The book offers a precise and careful critical analysis of EU banking regulations, characterized by the approach chosen up to now by EU legislators to write rules according to “one size fits all”. Masera, on the other hand, argues in a documented and comparative way the thesis according to which a “structurally and concretely proportional” approach is urgently needed. This becomes even more important in the current historical season which requires a strong availability of credit to stimulate and accompany the investments of companies and families committed to accompanying the great transitions underway: energy, digital, labor, demographic after the crisis generated by Covid. -19. The opportunity to apply a new regulatory philosophy for Europe is offered by the forthcoming implementation in the Banking Union of the final Basel Accords on capital requirements (and much more), also known as Basel IV.

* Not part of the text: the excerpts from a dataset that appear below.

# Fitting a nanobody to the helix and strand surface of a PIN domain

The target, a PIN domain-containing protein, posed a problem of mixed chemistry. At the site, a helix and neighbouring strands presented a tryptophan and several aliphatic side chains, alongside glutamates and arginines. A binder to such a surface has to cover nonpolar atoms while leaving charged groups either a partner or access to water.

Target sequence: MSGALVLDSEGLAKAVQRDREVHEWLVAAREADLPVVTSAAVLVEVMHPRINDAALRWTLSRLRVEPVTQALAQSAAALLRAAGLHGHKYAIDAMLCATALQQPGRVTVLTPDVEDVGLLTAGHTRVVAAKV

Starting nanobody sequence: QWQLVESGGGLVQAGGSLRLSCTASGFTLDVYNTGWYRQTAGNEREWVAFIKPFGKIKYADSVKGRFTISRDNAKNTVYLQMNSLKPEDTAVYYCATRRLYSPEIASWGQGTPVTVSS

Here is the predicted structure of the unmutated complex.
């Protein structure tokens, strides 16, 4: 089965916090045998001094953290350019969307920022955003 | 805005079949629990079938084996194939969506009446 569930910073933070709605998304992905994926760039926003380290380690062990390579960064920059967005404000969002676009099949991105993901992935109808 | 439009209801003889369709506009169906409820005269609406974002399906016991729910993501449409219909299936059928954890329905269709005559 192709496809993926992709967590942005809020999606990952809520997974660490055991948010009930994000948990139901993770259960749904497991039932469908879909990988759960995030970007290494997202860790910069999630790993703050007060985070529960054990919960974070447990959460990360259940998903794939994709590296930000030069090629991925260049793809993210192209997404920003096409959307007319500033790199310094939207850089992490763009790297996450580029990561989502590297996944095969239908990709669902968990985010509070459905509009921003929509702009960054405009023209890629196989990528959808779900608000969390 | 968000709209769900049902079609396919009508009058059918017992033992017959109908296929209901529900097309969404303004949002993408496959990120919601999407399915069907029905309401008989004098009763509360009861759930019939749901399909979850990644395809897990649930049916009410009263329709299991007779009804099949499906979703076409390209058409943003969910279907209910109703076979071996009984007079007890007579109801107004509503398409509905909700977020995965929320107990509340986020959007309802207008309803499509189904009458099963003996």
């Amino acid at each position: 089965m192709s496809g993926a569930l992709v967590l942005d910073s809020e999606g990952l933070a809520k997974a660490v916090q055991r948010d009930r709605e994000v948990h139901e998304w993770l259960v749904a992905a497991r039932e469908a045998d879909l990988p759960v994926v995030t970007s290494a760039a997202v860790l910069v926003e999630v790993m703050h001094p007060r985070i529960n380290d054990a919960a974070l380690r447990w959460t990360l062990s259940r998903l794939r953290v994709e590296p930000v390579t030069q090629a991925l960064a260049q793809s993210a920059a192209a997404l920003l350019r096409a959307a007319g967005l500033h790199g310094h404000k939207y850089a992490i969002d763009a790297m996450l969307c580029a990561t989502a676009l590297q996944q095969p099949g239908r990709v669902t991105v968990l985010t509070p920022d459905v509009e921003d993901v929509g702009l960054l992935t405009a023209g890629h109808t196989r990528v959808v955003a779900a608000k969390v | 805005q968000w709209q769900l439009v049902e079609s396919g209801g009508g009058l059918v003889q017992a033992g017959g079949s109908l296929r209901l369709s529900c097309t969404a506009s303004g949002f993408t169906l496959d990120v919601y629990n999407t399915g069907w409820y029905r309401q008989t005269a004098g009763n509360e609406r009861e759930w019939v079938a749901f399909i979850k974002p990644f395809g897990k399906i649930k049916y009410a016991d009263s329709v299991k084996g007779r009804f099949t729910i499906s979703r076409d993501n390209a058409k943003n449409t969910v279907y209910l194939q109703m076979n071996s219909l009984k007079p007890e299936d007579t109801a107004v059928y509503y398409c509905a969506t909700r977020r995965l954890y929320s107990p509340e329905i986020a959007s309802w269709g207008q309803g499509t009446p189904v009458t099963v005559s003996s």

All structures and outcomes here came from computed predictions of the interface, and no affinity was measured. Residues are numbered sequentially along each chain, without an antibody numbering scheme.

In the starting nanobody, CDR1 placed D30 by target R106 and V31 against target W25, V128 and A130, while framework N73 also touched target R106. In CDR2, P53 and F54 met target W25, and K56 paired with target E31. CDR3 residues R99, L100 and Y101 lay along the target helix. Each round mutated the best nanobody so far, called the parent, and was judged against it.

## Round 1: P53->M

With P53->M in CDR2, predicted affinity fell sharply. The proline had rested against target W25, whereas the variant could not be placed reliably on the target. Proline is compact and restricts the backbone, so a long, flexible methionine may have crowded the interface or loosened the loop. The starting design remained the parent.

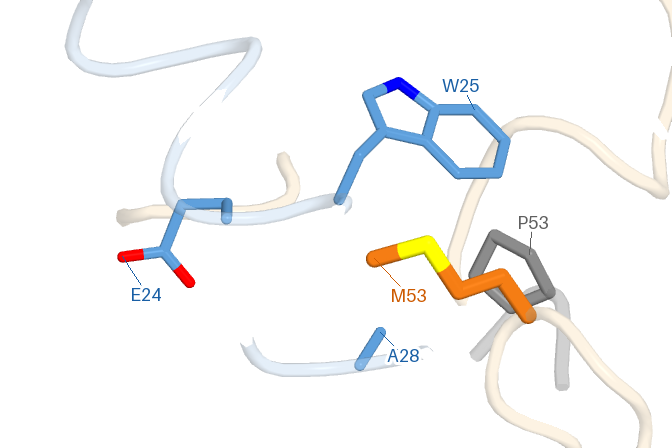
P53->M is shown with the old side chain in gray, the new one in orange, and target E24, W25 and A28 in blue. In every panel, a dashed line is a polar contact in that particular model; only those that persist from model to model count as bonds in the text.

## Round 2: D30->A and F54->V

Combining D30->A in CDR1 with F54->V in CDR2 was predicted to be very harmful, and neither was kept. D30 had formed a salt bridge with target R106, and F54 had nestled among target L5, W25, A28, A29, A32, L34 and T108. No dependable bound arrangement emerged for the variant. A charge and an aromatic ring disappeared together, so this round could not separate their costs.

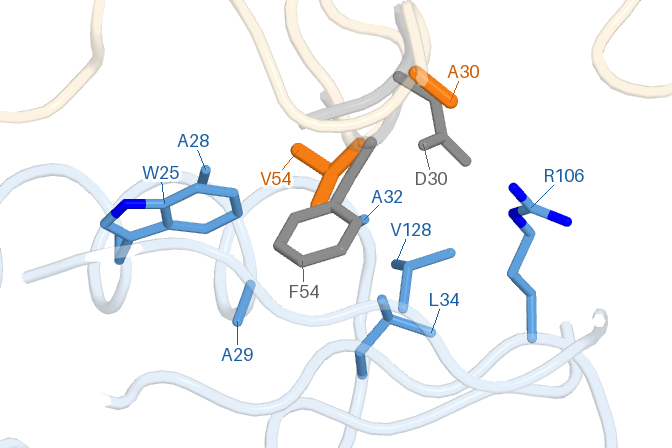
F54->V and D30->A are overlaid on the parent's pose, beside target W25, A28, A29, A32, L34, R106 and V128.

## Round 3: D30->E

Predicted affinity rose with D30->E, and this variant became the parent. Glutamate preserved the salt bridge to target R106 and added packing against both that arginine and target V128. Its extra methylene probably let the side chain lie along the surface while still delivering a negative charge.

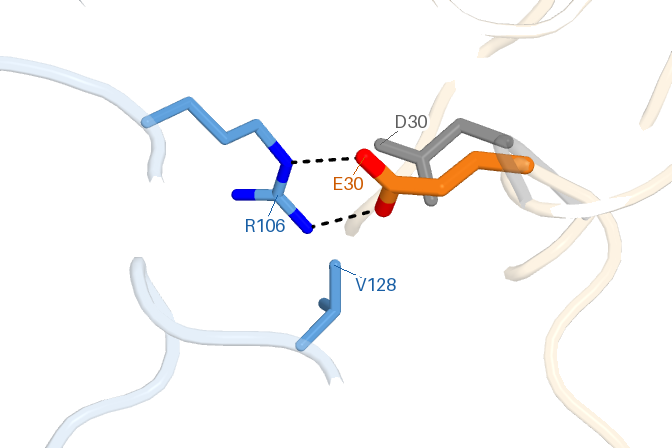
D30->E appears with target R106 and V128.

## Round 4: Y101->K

Masera’s book also represents an opportunity to discuss the consequences on the level of the overall competitiveness of the European economy compared to other primary jurisdictions that apply the Basel Accords in the global market in a proportionate and appropriate manner to the characteristics, riskiness and size of the banks with consequences also in terms of supervisory approaches. But above all with effects on credit policies for micro-small-medium enterprises, families and third sector subjects. Themes that are central to the activity of Federcasse, committed for almost a decade on a scientific and regulatory level so that the Banking Union can also apply the principles of proportionality, adequacy and logic in banking regulation in a structural way, as historically the United States does , Canada, Australia, New Zealand, Japan, more recently Switzerland and – a few months ago – also Great Britain.
In his book, prof. Masera also explores other issues, ranging from institutional protection systems in banks (IPS), to the new challenges for local banks linked to fintech, to the methods of supporting SMEs, to environmental and social sustainability, up to the establishment of a European bad bank is hoped for.
The volume will be presented on Thursday 30 September in Rome at the Luigi Sturzo Institute (via delle Coppelle 35) at 5.30 pm.